ABOUT THIS TASK:
Search the listing below for the string "Researcher", then copy every line it appears in.
____
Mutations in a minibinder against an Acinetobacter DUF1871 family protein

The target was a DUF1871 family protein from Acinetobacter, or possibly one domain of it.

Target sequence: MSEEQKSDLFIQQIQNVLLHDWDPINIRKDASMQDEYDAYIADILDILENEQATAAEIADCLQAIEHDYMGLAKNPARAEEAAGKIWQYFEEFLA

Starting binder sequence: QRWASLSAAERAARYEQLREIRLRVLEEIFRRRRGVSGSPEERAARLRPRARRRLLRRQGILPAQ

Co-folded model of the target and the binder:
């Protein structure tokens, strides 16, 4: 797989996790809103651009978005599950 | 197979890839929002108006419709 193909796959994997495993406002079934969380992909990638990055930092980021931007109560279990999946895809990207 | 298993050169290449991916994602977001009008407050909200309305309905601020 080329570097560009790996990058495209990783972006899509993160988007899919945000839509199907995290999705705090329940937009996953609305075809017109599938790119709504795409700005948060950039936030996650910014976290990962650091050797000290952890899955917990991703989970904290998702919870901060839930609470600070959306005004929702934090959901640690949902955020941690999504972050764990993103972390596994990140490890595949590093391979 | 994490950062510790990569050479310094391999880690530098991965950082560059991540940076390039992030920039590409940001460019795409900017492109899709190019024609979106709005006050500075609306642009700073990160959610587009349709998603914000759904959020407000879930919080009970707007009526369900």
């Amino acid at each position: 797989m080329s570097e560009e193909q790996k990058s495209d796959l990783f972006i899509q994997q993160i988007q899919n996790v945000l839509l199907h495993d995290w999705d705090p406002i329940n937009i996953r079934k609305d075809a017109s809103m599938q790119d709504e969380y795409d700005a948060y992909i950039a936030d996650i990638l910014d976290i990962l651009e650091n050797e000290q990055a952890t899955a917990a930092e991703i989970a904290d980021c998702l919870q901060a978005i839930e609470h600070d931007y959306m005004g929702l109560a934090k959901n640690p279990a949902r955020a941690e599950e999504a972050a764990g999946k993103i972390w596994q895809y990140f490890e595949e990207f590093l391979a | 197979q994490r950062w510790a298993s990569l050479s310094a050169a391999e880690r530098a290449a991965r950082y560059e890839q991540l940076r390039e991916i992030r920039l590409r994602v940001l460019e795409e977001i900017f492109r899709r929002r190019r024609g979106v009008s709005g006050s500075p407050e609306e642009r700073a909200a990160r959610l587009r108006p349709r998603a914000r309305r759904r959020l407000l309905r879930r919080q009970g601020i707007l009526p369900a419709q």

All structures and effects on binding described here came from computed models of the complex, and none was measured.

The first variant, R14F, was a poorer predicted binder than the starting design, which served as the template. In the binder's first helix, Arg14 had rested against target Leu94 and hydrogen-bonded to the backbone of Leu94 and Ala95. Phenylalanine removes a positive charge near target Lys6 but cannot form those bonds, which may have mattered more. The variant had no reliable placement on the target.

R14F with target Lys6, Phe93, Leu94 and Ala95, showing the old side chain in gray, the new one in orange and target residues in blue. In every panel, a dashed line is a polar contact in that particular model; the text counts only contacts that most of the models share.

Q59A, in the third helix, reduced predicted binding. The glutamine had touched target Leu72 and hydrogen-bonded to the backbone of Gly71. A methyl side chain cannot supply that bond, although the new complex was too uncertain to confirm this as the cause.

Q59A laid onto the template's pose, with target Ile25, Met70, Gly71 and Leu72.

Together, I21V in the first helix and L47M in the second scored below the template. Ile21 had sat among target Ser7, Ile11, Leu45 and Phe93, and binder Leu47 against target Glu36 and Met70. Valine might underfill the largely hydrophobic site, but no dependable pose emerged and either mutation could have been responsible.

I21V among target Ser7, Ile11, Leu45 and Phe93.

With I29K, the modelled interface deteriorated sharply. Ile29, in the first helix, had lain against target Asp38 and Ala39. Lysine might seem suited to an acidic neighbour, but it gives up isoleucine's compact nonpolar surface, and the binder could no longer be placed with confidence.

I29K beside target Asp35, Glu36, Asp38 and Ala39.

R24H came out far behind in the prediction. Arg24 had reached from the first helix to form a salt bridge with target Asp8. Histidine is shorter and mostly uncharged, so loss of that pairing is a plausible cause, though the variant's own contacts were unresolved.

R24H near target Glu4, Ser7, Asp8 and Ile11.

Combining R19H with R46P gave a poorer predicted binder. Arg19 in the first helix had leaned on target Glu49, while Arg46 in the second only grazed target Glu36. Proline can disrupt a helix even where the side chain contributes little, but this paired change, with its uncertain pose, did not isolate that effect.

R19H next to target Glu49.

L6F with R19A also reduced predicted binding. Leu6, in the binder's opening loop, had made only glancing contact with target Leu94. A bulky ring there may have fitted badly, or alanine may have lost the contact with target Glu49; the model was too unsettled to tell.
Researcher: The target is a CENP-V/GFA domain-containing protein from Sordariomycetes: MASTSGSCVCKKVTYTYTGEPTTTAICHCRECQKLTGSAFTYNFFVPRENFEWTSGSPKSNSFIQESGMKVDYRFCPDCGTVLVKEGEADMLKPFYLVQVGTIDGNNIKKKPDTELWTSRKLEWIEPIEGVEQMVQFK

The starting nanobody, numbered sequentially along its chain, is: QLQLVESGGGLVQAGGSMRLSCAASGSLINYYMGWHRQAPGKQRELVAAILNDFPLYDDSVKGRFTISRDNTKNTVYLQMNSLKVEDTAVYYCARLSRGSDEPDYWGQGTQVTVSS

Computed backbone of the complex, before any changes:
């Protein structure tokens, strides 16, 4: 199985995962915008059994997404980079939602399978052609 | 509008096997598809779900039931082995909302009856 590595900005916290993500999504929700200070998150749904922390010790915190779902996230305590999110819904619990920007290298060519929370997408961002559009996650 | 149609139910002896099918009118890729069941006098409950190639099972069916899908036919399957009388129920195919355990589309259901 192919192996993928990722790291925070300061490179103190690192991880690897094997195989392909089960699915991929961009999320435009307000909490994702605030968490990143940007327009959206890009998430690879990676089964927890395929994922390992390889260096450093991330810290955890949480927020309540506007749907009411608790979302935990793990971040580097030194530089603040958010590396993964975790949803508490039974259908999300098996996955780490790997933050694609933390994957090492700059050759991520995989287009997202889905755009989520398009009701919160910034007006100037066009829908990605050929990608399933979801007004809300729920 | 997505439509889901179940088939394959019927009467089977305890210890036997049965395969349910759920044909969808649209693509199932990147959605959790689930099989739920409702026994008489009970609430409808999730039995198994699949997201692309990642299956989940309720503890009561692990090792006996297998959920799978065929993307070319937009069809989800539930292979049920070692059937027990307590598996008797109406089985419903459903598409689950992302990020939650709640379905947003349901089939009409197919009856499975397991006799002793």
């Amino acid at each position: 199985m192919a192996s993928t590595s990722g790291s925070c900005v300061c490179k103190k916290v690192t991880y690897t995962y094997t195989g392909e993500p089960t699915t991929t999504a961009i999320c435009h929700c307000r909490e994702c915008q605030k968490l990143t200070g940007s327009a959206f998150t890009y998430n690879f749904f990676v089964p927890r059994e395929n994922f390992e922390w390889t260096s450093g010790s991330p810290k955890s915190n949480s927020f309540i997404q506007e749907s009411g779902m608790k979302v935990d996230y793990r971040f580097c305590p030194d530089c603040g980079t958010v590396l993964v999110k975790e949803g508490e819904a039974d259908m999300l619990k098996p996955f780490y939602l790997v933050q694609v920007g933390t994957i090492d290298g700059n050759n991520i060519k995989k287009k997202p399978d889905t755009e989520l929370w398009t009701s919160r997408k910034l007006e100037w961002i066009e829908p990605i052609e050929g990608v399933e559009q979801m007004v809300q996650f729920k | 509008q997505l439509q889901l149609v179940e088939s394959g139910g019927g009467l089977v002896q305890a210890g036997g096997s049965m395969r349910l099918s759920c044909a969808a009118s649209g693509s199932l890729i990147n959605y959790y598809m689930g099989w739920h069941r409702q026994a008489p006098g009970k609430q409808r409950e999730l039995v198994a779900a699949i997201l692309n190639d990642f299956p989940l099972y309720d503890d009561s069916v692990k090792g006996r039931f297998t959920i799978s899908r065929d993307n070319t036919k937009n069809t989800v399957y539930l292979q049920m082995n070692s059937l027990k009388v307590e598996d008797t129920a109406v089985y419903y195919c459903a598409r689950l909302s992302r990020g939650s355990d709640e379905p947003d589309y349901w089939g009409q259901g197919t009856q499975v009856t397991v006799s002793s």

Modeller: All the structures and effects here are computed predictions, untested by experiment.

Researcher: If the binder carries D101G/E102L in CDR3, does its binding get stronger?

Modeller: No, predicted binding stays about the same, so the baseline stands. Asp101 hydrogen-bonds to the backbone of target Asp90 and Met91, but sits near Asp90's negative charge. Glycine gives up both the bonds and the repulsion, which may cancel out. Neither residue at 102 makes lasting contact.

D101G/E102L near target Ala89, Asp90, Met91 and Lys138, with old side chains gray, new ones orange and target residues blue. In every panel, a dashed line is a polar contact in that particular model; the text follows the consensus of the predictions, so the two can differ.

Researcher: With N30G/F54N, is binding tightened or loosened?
____
YOUR RESPONSE:
Researcher: The target is a CENP-V/GFA domain-containing protein from Sordariomycetes: MASTSGSCVCKKVTYTYTGEPTTTAICHCRECQKLTGSAFTYNFFVPRENFEWTSGSPKSNSFIQESGMKVDYRFCPDCGTVLVKEGEADMLKPFYLVQVGTIDGNNIKKKPDTELWTSRKLEWIEPIEGVEQMVQFK
Researcher: If the binder carries D101G/E102L in CDR3, does its binding get stronger?
Researcher: With N30G/F54N, is binding tightened or loosened?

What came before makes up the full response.